### ACTIVITY:
The answer must consist of each line below that contains the string "predicted".
+++++
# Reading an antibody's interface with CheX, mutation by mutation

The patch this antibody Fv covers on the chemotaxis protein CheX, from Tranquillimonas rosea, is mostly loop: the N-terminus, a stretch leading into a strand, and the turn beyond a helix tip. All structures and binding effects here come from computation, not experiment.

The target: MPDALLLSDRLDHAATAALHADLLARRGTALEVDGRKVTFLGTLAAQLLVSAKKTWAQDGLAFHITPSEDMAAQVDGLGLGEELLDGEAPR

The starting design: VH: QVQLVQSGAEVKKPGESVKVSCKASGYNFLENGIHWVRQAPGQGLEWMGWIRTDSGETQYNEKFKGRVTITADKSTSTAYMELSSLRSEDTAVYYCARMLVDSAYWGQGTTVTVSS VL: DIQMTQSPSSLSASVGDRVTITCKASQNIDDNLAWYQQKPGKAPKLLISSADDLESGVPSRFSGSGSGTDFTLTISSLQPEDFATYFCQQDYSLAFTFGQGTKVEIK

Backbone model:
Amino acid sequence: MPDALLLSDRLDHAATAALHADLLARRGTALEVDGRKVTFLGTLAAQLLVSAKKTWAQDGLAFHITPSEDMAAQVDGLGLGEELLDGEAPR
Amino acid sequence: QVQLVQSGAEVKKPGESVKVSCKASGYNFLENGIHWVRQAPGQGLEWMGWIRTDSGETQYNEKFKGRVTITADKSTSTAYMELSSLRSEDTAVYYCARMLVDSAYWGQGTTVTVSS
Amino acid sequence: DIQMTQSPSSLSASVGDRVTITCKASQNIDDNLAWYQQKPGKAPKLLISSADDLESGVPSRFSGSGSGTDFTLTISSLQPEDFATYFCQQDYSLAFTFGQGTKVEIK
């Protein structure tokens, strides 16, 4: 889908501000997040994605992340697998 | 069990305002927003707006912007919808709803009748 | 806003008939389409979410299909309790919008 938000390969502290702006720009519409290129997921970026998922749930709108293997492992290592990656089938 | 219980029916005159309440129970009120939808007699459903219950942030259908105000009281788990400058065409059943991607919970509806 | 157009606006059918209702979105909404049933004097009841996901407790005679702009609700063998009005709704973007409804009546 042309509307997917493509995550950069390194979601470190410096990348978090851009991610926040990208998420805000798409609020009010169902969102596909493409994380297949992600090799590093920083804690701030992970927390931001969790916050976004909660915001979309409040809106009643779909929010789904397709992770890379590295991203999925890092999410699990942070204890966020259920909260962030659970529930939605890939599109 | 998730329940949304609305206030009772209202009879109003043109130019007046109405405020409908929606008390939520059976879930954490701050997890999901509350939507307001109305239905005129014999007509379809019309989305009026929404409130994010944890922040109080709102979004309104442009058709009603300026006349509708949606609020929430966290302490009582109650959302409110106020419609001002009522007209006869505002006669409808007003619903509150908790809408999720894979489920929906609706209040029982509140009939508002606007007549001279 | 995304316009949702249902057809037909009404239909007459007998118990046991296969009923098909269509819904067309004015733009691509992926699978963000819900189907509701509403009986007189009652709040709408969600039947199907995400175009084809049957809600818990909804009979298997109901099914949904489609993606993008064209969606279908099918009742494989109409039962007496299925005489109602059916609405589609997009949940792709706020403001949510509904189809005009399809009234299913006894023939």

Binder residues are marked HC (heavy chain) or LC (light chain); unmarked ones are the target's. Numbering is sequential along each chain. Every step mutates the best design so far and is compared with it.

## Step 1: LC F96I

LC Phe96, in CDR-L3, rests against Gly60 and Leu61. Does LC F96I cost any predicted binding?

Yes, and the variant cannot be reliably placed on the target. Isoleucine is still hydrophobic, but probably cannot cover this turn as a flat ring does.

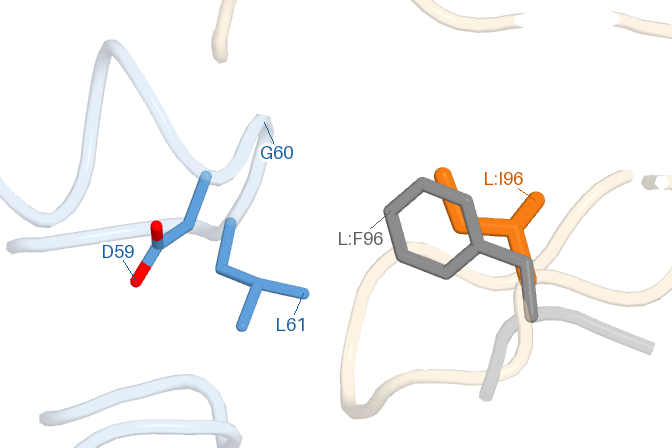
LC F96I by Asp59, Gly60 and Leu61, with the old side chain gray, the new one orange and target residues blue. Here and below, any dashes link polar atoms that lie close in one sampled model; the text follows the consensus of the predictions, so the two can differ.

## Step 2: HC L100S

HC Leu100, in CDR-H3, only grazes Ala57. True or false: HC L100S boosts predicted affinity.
+++++
### TASK RESULT:
LC Phe96, in CDR-L3, rests against Gly60 and Leu61. Does LC F96I cost any predicted binding?
HC Leu100, in CDR-H3, only grazes Ala57. True or false: HC L100S boosts predicted affinity.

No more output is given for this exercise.